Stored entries
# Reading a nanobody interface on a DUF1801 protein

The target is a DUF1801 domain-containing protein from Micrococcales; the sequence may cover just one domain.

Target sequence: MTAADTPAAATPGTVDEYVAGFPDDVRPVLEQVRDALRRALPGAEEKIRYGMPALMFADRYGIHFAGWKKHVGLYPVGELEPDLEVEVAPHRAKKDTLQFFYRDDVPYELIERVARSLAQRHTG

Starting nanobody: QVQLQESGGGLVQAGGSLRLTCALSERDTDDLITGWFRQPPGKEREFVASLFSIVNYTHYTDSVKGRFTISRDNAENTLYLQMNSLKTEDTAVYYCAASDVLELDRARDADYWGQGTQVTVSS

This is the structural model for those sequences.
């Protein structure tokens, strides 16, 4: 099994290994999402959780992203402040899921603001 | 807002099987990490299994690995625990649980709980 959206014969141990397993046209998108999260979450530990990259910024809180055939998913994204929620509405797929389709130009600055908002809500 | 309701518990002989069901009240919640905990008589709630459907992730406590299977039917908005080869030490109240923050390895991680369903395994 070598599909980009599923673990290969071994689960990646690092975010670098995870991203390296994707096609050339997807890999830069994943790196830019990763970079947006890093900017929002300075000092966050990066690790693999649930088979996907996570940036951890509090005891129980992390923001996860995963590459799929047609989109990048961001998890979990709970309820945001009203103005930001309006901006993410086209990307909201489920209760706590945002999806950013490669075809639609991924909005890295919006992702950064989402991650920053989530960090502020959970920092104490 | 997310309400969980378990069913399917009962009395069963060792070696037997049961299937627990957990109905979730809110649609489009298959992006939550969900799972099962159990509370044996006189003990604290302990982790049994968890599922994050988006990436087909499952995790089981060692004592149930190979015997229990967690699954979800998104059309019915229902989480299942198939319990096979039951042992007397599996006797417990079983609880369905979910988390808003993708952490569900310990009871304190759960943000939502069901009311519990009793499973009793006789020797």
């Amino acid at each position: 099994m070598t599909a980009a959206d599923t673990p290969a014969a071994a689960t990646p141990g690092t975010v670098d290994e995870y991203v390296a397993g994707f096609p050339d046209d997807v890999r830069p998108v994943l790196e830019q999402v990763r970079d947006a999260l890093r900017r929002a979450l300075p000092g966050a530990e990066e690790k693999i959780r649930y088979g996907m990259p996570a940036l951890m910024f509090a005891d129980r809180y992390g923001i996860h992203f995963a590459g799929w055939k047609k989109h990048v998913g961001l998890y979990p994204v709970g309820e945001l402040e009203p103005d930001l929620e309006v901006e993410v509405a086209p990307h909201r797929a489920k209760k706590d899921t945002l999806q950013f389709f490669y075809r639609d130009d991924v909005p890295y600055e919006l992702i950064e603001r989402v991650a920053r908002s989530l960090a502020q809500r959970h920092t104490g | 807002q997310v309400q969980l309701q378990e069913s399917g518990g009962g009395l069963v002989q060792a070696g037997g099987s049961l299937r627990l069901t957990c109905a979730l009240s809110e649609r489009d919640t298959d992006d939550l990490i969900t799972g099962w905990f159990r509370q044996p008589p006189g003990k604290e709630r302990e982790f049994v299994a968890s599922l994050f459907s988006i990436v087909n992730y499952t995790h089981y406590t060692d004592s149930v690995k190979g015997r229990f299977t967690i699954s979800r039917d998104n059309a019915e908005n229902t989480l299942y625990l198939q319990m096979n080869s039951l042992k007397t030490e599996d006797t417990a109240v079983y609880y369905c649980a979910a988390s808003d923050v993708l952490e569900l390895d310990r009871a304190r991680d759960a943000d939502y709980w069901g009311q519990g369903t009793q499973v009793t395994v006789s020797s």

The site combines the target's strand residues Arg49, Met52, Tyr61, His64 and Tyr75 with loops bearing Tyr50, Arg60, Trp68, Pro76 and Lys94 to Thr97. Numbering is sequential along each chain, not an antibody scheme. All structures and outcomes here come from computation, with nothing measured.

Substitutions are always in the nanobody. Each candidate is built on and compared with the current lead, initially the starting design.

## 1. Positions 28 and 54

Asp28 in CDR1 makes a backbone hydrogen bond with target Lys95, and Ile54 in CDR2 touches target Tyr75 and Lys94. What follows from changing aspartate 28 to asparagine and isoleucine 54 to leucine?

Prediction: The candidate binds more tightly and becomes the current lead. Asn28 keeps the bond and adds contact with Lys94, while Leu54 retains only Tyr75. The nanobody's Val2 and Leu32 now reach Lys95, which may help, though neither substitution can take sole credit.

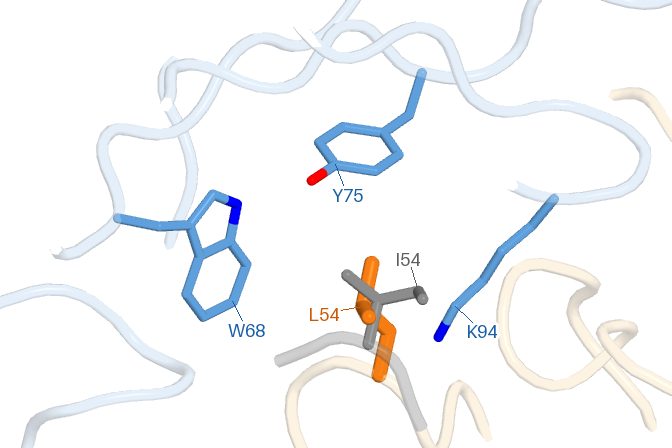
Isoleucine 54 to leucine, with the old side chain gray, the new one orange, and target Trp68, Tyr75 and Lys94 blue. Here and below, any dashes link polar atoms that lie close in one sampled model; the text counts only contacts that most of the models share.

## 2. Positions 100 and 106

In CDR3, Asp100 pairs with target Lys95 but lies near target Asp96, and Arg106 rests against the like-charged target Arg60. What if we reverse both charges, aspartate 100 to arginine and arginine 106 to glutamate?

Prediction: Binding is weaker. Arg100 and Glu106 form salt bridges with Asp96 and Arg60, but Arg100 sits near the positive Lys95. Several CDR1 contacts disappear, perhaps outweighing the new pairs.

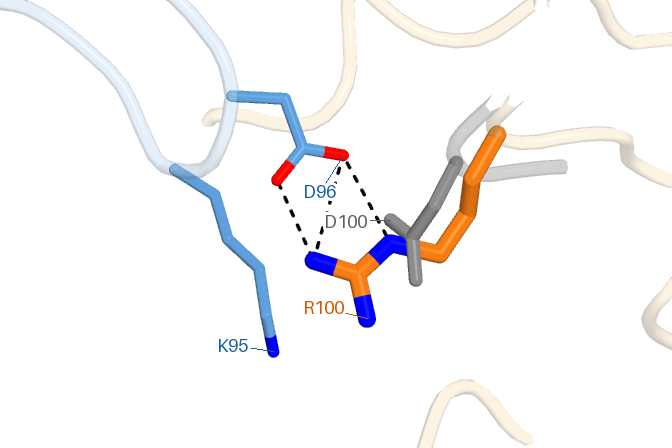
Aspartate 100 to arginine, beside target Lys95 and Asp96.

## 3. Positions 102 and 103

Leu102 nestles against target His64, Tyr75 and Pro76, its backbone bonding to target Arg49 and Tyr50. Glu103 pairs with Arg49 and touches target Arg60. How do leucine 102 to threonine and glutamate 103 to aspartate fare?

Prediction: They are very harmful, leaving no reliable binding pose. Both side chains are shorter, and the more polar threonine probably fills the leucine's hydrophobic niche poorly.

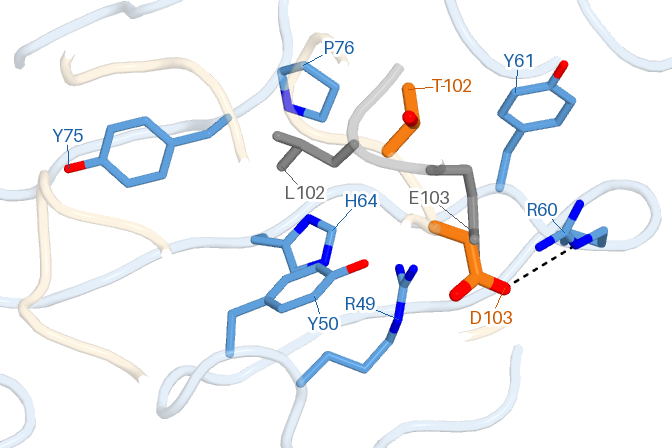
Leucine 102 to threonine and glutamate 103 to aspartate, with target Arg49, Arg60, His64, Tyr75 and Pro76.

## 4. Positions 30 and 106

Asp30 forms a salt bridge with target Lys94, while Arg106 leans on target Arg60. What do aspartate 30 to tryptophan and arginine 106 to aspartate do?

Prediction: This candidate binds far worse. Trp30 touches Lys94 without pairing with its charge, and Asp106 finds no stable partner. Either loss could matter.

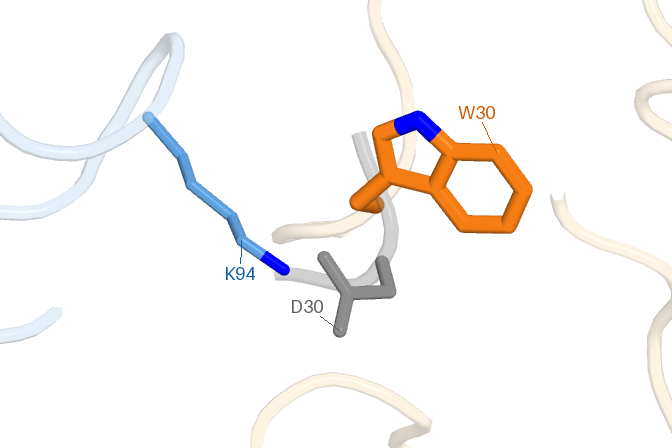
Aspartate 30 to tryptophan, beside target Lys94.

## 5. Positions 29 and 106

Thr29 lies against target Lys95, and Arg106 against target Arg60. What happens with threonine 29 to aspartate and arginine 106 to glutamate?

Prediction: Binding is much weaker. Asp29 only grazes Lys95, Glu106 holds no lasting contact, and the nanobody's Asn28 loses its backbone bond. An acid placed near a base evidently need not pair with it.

* * *

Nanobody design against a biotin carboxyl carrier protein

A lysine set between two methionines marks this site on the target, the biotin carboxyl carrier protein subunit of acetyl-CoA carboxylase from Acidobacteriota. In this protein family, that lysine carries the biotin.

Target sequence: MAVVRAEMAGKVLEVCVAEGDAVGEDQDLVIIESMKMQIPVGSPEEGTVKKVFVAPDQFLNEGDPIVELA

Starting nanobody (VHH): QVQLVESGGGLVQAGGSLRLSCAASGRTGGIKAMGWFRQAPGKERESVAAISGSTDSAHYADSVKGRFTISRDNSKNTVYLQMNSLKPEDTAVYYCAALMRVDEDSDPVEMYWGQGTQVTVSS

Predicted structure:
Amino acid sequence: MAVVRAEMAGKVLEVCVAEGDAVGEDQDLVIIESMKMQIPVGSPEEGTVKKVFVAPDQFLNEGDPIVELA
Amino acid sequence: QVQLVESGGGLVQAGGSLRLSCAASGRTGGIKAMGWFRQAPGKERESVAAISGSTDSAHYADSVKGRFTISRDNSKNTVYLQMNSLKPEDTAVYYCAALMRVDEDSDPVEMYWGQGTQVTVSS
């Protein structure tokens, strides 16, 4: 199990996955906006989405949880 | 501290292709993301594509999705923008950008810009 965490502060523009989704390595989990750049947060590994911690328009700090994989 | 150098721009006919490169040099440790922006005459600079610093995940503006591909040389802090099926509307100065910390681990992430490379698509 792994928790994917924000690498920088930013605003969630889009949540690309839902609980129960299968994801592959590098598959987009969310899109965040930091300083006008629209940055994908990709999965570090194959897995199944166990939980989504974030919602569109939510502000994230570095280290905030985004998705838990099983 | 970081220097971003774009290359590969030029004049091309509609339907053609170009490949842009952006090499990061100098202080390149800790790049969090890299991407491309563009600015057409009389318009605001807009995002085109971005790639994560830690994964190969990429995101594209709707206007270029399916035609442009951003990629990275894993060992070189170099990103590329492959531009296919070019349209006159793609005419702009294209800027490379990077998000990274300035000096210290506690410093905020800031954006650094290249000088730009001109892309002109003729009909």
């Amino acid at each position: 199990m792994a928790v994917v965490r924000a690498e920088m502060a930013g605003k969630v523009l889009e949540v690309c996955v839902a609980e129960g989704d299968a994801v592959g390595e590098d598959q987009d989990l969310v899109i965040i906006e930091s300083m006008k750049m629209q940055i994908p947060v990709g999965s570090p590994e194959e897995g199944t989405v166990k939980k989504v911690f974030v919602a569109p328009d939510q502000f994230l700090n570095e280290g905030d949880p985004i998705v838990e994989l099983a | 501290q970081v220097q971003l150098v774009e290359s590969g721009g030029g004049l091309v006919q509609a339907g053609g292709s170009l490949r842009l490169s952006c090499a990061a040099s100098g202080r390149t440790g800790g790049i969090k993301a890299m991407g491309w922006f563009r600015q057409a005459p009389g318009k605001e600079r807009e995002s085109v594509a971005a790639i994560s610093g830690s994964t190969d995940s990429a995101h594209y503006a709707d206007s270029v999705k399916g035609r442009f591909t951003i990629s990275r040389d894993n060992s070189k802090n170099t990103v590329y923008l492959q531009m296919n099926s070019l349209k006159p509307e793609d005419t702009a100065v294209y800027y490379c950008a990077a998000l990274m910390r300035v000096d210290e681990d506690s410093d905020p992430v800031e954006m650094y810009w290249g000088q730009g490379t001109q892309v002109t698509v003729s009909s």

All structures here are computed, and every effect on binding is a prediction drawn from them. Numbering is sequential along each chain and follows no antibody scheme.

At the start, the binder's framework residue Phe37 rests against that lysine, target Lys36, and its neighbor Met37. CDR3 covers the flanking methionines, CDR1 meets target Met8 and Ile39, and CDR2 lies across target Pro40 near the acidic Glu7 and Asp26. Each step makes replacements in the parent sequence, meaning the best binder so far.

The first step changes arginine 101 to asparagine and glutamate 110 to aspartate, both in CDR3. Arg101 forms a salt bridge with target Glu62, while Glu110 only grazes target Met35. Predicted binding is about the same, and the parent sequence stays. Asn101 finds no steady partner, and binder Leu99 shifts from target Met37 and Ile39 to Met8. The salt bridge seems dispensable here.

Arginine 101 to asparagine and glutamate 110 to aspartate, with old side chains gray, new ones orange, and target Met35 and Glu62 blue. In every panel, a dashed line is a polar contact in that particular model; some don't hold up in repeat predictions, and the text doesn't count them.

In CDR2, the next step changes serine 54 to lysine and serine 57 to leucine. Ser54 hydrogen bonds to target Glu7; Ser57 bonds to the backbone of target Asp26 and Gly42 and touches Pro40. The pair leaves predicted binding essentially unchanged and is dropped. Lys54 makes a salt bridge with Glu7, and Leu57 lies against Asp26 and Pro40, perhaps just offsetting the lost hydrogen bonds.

==

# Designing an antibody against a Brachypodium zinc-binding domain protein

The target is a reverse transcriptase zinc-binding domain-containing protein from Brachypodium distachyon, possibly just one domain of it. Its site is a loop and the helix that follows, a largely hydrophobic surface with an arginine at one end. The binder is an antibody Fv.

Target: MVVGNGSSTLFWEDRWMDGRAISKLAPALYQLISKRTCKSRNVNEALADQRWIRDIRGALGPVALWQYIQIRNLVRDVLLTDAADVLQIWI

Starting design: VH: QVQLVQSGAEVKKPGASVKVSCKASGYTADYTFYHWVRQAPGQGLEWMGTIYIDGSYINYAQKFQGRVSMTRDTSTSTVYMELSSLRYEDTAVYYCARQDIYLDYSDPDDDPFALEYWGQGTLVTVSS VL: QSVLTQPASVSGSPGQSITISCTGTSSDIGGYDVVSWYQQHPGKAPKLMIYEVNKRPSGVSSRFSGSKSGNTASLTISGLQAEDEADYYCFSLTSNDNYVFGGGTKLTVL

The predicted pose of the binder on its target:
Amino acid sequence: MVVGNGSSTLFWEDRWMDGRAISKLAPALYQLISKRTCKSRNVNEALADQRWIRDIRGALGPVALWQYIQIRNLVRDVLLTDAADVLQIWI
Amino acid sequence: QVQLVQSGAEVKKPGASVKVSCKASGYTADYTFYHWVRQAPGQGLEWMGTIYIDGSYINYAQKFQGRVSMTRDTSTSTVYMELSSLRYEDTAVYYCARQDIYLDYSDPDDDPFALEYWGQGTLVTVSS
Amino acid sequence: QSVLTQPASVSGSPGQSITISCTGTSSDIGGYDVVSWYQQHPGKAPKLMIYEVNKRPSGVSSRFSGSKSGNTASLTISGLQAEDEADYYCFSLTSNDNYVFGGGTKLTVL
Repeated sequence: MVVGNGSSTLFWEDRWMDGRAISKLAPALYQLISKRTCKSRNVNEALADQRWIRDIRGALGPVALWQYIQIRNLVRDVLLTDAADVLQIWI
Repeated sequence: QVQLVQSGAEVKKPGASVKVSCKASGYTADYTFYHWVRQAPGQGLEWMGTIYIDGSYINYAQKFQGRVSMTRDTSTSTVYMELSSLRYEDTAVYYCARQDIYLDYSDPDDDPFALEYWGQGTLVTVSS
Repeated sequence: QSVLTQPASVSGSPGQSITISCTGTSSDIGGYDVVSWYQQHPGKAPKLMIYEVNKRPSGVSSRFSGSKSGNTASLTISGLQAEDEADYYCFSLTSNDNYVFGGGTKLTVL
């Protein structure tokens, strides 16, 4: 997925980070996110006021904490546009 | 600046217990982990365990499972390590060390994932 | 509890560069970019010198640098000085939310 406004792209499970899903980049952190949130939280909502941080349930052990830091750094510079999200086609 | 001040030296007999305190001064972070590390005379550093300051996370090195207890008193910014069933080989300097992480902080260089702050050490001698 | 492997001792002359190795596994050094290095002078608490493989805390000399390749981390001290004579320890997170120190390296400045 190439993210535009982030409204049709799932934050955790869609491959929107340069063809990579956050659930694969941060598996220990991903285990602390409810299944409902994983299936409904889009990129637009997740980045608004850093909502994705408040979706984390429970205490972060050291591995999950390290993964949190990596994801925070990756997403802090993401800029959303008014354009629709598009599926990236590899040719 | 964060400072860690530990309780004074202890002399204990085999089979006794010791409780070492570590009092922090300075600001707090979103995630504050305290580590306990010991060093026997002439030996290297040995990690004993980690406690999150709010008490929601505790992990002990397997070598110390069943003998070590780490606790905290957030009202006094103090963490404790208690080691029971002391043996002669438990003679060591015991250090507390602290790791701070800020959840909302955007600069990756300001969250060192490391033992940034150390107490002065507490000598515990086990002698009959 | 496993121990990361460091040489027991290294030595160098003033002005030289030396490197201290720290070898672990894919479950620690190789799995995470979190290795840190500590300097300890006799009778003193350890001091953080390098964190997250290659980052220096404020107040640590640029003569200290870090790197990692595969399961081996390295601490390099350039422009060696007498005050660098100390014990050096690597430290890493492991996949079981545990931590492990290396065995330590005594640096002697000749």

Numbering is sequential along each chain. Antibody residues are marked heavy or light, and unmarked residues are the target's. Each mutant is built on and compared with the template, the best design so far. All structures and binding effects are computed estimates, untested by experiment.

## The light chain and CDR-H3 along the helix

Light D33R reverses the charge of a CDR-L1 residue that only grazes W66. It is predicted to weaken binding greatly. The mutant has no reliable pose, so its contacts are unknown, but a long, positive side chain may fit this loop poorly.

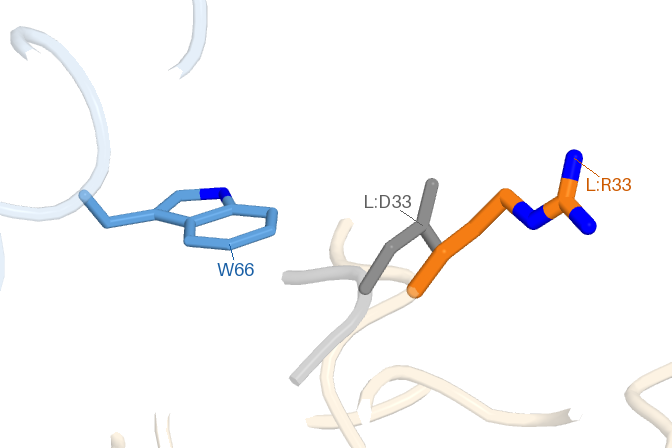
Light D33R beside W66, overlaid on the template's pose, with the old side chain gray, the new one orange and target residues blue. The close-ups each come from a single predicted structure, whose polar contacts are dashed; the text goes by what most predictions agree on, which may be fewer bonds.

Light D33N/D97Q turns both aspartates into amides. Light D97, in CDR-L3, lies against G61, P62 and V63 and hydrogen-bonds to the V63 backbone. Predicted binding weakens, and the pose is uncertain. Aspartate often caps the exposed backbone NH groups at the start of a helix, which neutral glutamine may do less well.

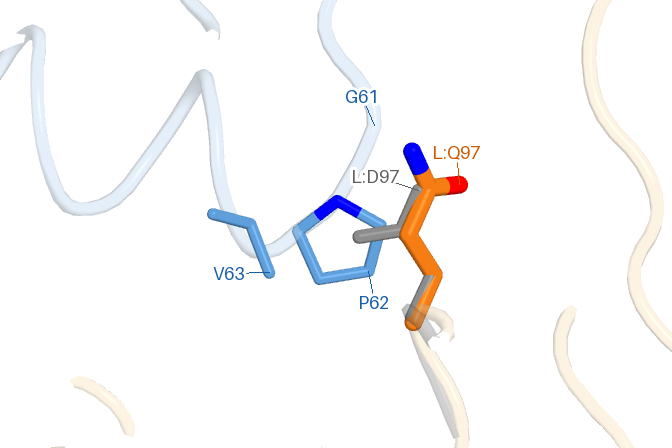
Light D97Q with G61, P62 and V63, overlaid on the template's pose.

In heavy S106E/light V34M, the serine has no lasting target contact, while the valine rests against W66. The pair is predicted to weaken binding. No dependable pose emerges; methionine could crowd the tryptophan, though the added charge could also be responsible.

**Description of the task:**
Go through the data line by line and work out how many lines contain "Brachypodium". Give only that number.

**Exercise answer:**
2